Your objective: The answer should consist of the full listing below, repeated exactly and free of pictures.

★ ★ ★ ★ ★ ★ ★

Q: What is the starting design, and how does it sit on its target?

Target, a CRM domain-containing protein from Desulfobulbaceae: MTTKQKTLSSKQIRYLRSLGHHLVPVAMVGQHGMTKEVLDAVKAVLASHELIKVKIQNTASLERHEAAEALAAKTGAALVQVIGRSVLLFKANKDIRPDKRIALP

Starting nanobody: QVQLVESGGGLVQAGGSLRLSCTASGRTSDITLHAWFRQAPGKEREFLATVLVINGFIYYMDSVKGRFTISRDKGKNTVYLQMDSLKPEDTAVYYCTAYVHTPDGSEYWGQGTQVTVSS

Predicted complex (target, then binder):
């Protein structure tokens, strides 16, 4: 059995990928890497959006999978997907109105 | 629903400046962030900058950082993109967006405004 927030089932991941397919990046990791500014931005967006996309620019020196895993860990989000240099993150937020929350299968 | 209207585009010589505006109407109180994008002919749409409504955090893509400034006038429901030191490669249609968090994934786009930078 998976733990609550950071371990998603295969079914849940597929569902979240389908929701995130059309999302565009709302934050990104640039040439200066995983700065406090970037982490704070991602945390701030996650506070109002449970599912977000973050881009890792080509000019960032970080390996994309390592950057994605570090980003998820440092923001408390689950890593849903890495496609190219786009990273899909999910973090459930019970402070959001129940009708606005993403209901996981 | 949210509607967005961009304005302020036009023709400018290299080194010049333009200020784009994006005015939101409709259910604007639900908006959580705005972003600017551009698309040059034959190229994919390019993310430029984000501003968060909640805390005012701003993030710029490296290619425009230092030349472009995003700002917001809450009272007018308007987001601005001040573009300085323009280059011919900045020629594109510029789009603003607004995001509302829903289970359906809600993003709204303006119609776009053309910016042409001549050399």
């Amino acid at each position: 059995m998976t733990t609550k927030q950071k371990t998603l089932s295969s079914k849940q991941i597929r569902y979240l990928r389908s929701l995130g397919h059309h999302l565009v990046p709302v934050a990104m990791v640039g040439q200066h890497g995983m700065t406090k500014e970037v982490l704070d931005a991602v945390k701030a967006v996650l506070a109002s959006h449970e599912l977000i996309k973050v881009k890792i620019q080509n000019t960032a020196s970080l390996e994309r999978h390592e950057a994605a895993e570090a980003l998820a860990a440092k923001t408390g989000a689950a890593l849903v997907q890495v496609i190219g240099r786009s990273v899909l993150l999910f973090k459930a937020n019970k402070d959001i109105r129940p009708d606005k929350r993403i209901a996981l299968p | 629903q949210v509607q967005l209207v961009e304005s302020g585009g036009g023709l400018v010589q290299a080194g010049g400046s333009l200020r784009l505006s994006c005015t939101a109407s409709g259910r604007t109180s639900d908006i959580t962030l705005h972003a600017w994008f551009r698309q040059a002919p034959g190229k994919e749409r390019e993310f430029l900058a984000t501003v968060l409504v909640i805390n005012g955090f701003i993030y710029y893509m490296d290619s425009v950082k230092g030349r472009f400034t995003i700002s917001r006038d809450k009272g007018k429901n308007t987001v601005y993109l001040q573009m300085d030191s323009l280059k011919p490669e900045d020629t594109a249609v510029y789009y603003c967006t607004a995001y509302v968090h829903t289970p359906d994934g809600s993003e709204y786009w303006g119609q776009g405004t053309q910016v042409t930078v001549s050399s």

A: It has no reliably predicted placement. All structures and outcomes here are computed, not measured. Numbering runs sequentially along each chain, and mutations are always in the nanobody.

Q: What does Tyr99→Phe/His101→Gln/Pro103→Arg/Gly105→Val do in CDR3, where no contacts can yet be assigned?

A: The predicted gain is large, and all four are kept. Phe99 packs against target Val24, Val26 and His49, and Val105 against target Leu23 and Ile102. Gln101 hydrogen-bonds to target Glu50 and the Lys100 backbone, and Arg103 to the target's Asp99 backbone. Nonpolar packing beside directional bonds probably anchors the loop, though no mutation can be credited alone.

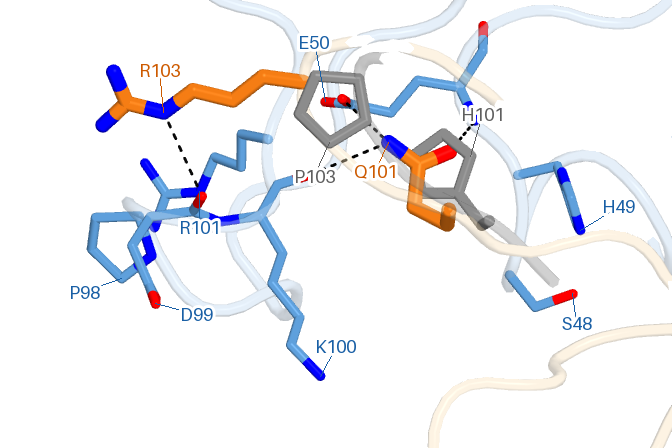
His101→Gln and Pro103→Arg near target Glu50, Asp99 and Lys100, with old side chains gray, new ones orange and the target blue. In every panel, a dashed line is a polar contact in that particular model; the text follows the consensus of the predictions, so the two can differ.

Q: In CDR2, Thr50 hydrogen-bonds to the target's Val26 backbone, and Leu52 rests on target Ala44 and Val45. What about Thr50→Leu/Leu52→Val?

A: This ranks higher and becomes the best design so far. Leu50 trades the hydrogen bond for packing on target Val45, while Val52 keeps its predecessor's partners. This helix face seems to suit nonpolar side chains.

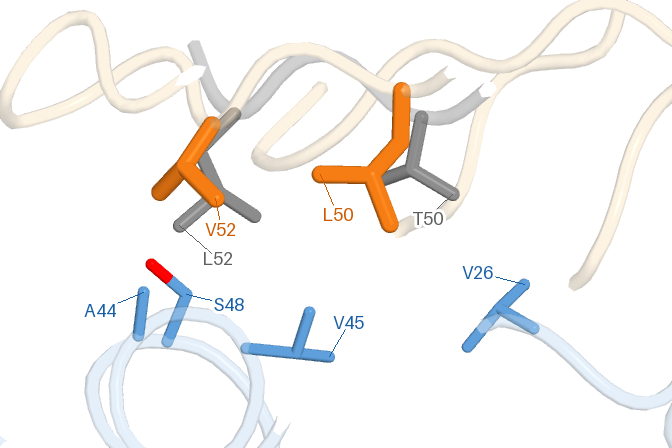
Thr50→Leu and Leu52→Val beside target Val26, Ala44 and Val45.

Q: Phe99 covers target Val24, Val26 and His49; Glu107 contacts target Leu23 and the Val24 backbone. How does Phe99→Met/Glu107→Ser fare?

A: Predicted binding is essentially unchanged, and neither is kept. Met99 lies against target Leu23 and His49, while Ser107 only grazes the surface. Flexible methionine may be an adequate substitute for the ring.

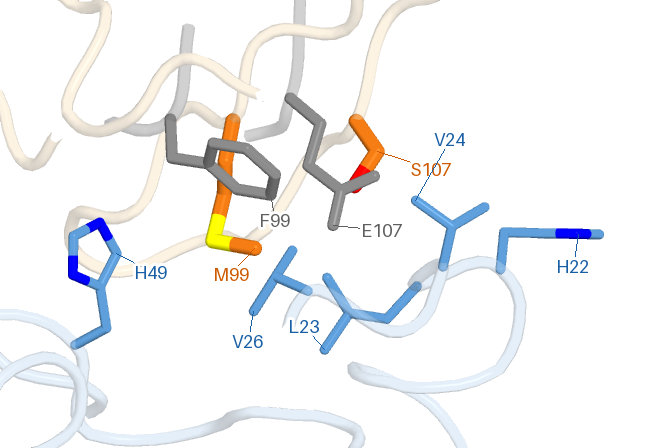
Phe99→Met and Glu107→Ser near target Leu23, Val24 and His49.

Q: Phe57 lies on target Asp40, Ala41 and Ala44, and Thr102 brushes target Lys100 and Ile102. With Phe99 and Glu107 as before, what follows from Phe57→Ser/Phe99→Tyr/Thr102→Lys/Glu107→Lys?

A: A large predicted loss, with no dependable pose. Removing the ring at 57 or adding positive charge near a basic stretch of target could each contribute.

★ ★ ★ ★ ★ ★ ★

Result below:
Q: What is the starting design, and how does it sit on its target?

Target, a CRM domain-containing protein from Desulfobulbaceae: MTTKQKTLSSKQIRYLRSLGHHLVPVAMVGQHGMTKEVLDAVKAVLASHELIKVKIQNTASLERHEAAEALAAKTGAALVQVIGRSVLLFKANKDIRPDKRIALP

Starting nanobody: QVQLVESGGGLVQAGGSLRLSCTASGRTSDITLHAWFRQAPGKEREFLATVLVINGFIYYMDSVKGRFTISRDKGKNTVYLQMDSLKPEDTAVYYCTAYVHTPDGSEYWGQGTQVTVSS

Predicted complex (target, then binder):
């Protein structure tokens, strides 16, 4: 059995990928890497959006999978997907109105 | 629903400046962030900058950082993109967006405004 927030089932991941397919990046990791500014931005967006996309620019020196895993860990989000240099993150937020929350299968 | 209207585009010589505006109407109180994008002919749409409504955090893509400034006038429901030191490669249609968090994934786009930078 998976733990609550950071371990998603295969079914849940597929569902979240389908929701995130059309999302565009709302934050990104640039040439200066995983700065406090970037982490704070991602945390701030996650506070109002449970599912977000973050881009890792080509000019960032970080390996994309390592950057994605570090980003998820440092923001408390689950890593849903890495496609190219786009990273899909999910973090459930019970402070959001129940009708606005993403209901996981 | 949210509607967005961009304005302020036009023709400018290299080194010049333009200020784009994006005015939101409709259910604007639900908006959580705005972003600017551009698309040059034959190229994919390019993310430029984000501003968060909640805390005012701003993030710029490296290619425009230092030349472009995003700002917001809450009272007018308007987001601005001040573009300085323009280059011919900045020629594109510029789009603003607004995001509302829903289970359906809600993003709204303006119609776009053309910016042409001549050399």
């Amino acid at each position: 059995m998976t733990t609550k927030q950071k371990t998603l089932s295969s079914k849940q991941i597929r569902y979240l990928r389908s929701l995130g397919h059309h999302l565009v990046p709302v934050a990104m990791v640039g040439q200066h890497g995983m700065t406090k500014e970037v982490l704070d931005a991602v945390k701030a967006v996650l506070a109002s959006h449970e599912l977000i996309k973050v881009k890792i620019q080509n000019t960032a020196s970080l390996e994309r999978h390592e950057a994605a895993e570090a980003l998820a860990a440092k923001t408390g989000a689950a890593l849903v997907q890495v496609i190219g240099r786009s990273v899909l993150l999910f973090k459930a937020n019970k402070d959001i109105r129940p009708d606005k929350r993403i209901a996981l299968p | 629903q949210v509607q967005l209207v961009e304005s302020g585009g036009g023709l400018v010589q290299a080194g010049g400046s333009l200020r784009l505006s994006c005015t939101a109407s409709g259910r604007t109180s639900d908006i959580t962030l705005h972003a600017w994008f551009r698309q040059a002919p034959g190229k994919e749409r390019e993310f430029l900058a984000t501003v968060l409504v909640i805390n005012g955090f701003i993030y710029y893509m490296d290619s425009v950082k230092g030349r472009f400034t995003i700002s917001r006038d809450k009272g007018k429901n308007t987001v601005y993109l001040q573009m300085d030191s323009l280059k011919p490669e900045d020629t594109a249609v510029y789009y603003c967006t607004a995001y509302v968090h829903t289970p359906d994934g809600s993003e709204y786009w303006g119609q776009g405004t053309q910016v042409t930078v001549s050399s």

A: It has no reliably predicted placement. All structures and outcomes here are computed, not measured. Numbering runs sequentially along each chain, and mutations are always in the nanobody.

Q: What does Tyr99→Phe/His101→Gln/Pro103→Arg/Gly105→Val do in CDR3, where no contacts can yet be assigned?

A: The predicted gain is large, and all four are kept. Phe99 packs against target Val24, Val26 and His49, and Val105 against target Leu23 and Ile102. Gln101 hydrogen-bonds to target Glu50 and the Lys100 backbone, and Arg103 to the target's Asp99 backbone. Nonpolar packing beside directional bonds probably anchors the loop, though no mutation can be credited alone.

His101→Gln and Pro103→Arg near target Glu50, Asp99 and Lys100, with old side chains gray, new ones orange and the target blue. In every panel, a dashed line is a polar contact in that particular model; the text follows the consensus of the predictions, so the two can differ.

Q: In CDR2, Thr50 hydrogen-bonds to the target's Val26 backbone, and Leu52 rests on target Ala44 and Val45. What about Thr50→Leu/Leu52→Val?

A: This ranks higher and becomes the best design so far. Leu50 trades the hydrogen bond for packing on target Val45, while Val52 keeps its predecessor's partners. This helix face seems to suit nonpolar side chains.

Thr50→Leu and Leu52→Val beside target Val26, Ala44 and Val45.

Q: Phe99 covers target Val24, Val26 and His49; Glu107 contacts target Leu23 and the Val24 backbone. How does Phe99→Met/Glu107→Ser fare?

A: Predicted binding is essentially unchanged, and neither is kept. Met99 lies against target Leu23 and His49, while Ser107 only grazes the surface. Flexible methionine may be an adequate substitute for the ring.

Phe99→Met and Glu107→Ser near target Leu23, Val24 and His49.

Q: Phe57 lies on target Asp40, Ala41 and Ala44, and Thr102 brushes target Lys100 and Ile102. With Phe99 and Glu107 as before, what follows from Phe57→Ser/Phe99→Tyr/Thr102→Lys/Glu107→Lys?

A: A large predicted loss, with no dependable pose. Removing the ring at 57 or adding positive charge near a basic stretch of target could each contribute.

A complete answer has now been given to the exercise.